In China, consumers buy phones directly from retail outlets, so the handset makers wield more market power than service providers. The situation is just the reverse in the U.S. and Europe, where chipmakers often court design wins with the Vodafones and Verizons, which specify devices for their networks.

Shenzhen is making slow but steady progress as a growing center of silicon and software engineering; but heavy cost pressures and global competition are tempering its rise.

China's handset market is also unique because much of the electronic system design is done by independent design houses, such as Wingtech, Longcheer, Simcom and Techfaith. But the design houses are going through a period of consolidation, forcing chipmakers like Anyka to stay close to the big system companies to keep abreast of market trends and new design starts.

Shi depends on the large consumer companies in China and Hong Kong to guide him on what will be the big productsand chip opportunitiesfor the following year. "This year and next, you will see digital photo frames expand quite quickly. I think it could be a cash cow," said Shi, whose company is preparing a second-generation chip for the devices.

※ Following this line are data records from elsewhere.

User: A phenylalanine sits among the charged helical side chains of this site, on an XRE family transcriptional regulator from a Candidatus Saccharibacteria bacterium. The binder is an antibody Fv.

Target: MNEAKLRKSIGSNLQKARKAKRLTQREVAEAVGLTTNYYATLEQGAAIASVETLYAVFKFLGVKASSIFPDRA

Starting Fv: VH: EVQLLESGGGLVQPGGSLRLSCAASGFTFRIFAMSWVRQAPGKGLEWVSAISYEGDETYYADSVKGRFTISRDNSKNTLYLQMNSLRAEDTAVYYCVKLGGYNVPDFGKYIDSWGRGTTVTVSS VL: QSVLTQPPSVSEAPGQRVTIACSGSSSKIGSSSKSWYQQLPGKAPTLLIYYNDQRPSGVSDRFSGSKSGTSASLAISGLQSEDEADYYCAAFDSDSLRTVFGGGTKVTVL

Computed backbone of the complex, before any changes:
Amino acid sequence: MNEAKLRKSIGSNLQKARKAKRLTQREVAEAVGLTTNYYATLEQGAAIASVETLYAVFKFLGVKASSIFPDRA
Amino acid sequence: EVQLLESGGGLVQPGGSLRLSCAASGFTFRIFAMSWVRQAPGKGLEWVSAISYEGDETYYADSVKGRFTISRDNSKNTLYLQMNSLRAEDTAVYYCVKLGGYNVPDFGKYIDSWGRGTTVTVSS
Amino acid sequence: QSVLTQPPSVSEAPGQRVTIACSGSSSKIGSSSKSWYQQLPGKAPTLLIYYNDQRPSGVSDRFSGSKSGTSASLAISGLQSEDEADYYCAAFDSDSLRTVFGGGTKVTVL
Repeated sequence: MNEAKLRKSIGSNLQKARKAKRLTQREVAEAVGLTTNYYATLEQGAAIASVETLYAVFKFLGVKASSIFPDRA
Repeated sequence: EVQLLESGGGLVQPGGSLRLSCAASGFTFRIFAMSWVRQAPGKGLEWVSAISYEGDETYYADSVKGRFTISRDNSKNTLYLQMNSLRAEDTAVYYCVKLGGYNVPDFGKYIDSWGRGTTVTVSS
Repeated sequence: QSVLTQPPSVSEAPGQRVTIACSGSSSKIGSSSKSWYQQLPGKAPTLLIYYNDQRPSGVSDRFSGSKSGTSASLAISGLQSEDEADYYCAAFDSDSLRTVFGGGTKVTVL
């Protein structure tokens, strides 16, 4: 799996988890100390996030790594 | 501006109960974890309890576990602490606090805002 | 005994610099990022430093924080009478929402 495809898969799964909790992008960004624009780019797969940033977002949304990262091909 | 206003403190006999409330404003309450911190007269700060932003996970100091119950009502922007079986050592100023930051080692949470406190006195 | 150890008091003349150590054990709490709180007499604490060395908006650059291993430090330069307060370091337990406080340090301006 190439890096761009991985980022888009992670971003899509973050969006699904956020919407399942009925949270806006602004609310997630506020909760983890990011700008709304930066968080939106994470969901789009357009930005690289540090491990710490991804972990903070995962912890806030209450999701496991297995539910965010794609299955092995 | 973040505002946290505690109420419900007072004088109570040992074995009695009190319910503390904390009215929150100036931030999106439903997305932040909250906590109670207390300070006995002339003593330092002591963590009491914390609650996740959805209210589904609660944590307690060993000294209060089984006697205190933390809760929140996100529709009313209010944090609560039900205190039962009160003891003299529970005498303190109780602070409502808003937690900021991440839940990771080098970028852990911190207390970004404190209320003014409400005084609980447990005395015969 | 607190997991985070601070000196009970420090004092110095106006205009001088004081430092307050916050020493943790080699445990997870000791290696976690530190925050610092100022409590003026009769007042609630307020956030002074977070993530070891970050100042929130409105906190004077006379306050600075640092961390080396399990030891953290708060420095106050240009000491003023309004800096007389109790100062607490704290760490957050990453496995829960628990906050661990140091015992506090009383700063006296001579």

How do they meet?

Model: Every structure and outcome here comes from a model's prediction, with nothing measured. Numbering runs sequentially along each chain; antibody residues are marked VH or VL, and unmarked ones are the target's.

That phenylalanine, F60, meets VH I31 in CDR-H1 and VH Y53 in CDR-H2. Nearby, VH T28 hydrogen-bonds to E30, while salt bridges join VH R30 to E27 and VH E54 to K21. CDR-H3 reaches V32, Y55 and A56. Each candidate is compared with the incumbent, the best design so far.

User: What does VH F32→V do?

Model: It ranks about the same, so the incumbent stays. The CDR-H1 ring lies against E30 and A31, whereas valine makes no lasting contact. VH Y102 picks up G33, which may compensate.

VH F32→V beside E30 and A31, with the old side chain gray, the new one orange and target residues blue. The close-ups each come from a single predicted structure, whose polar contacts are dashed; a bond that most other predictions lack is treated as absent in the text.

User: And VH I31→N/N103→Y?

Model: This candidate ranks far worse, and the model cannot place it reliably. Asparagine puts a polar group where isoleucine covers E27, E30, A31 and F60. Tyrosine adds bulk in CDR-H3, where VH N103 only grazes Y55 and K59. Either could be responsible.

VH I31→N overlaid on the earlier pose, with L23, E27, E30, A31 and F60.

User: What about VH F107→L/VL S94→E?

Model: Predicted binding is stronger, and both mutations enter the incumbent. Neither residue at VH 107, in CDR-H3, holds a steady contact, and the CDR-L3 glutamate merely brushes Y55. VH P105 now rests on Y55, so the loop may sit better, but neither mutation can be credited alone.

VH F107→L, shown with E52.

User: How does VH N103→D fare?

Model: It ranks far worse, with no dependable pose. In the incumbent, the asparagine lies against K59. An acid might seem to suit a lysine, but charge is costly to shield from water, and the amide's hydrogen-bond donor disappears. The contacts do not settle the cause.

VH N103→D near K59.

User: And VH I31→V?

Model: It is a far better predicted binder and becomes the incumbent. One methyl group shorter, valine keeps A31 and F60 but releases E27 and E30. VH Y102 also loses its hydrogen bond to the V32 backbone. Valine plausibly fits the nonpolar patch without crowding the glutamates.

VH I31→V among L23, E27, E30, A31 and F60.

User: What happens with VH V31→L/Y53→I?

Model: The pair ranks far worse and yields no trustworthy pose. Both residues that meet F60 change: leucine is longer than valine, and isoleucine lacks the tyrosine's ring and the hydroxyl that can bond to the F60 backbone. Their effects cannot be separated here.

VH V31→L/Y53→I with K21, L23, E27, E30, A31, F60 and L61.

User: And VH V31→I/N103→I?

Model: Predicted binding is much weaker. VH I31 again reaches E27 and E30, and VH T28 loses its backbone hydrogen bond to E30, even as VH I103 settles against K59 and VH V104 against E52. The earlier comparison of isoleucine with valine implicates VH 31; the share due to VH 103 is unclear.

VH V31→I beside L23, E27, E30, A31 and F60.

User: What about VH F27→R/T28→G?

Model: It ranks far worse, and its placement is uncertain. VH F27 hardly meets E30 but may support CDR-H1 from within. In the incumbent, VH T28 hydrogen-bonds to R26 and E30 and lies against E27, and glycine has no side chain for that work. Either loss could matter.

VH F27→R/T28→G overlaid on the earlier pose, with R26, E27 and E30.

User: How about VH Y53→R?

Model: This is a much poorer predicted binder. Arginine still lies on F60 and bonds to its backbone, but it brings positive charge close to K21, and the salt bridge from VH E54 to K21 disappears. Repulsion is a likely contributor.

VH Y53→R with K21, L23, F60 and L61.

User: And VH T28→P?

Both executives agree that the chip design subsidiaries of Huawei and ZTE are probably the biggest and most successful silicon engineering groups in Shenzhen today.

Intense cost pressures are the biggest problem for chip wannabes in Shenzhen, said Shi.

"When I started here eight years ago, products were very low-end, with ASPs of less than one yuan for clock ICs for low-end products," he said. "Now we are targeting DVD players, portable DVD players, DTVs, digital photo frames and MPEG-4 capabilities," raising ASPs to a still small but survivable $2 to $8 for companies like Arkmicro.

The problem is big retailers like Best Buy Co. Inc. put out bids to China's system houses pushing for the lowest price. The OEMs then hammer the local chip designers to help them shave every penny possible.

Hu said Anyka simply refuses to play the game. "We only target the middle- and high-end products, not the low end. People come to us looking for help differentiating their products. It's not about cost," he said.